Shah Muhammad Khan is Pakistani politician. He had been a member of the Provincial Assembly of Khyber Pakhtunkhwa from May 2013 to May 2018 and from August 2018 to January 2023. He belongs to Narmi Khel tribe of Baka Khel - a sub group of Utmanzai Wazir, Bannu. He is a member of the Pakistan Tehreek-e-Insaf.

== Political career ==
Shah Muhammad won the PK-72 Bannu-III provincial assembly seat in the elections of 2013 as an independent candidate and later on joined Pakistan Tehreek-e-Insaf and was appointed as special assistant on transport and mass transit, and was re-elected to PK-89 (Bannu-III) in 2018. He was selected as provincial minister of transport in January 2020.

In February 2022, Khan was disqualified from public office for five years by the Election Commission of Pakistan. The Islamabad High Court later overturned the election commission's decision.

== Bomb attack accusation ==
Former Chief Minister Akram Khan Durrani accused Malik Shah Muhammad Khan in a bombing incident which he was proved clear later by court.

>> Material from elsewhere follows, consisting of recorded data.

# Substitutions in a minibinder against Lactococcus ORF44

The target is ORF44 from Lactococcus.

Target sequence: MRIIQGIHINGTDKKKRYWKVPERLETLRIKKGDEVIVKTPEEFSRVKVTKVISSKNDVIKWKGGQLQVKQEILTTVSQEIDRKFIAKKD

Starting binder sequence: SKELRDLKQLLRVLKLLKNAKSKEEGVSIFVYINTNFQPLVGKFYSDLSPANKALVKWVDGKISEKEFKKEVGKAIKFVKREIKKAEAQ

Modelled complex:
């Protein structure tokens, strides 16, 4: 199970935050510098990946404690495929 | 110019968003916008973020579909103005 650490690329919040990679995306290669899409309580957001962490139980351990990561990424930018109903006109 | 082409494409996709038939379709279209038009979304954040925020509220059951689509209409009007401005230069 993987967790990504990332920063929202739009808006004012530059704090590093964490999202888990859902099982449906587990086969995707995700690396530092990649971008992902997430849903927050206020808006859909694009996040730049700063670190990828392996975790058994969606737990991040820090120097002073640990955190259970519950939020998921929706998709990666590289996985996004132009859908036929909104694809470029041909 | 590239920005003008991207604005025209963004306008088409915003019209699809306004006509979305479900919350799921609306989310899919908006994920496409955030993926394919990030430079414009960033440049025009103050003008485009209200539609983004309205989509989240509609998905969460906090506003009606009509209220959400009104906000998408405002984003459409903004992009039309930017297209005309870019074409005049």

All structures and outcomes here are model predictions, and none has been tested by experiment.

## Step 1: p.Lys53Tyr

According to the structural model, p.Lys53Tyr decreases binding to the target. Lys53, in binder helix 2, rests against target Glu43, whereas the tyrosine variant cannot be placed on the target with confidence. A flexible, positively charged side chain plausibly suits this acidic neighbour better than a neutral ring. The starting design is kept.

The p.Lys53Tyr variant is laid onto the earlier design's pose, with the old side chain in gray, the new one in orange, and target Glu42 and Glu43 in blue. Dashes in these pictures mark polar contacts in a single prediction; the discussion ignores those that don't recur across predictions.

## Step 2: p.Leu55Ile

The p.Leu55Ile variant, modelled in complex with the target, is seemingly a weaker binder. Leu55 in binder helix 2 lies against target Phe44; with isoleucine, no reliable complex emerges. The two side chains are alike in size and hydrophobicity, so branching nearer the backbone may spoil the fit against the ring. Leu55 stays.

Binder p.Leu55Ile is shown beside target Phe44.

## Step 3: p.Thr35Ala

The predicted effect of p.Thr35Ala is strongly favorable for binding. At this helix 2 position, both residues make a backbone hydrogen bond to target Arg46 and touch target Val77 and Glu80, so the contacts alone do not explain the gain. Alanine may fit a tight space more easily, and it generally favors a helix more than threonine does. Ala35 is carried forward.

== Sino Pak International Logistic Complex ==
Shah Muhammad Khan Wazir headed the 25-member forum from KPk that departed for China on June 17, 2016 to participate in the commencement ceremony of Sino Pak International Logistic Complex (SPIL) in China. SPIL was launched in order to build a modern land logistic system and advance the infrastructure construction process for the “China Pakistan Economic Corridor”.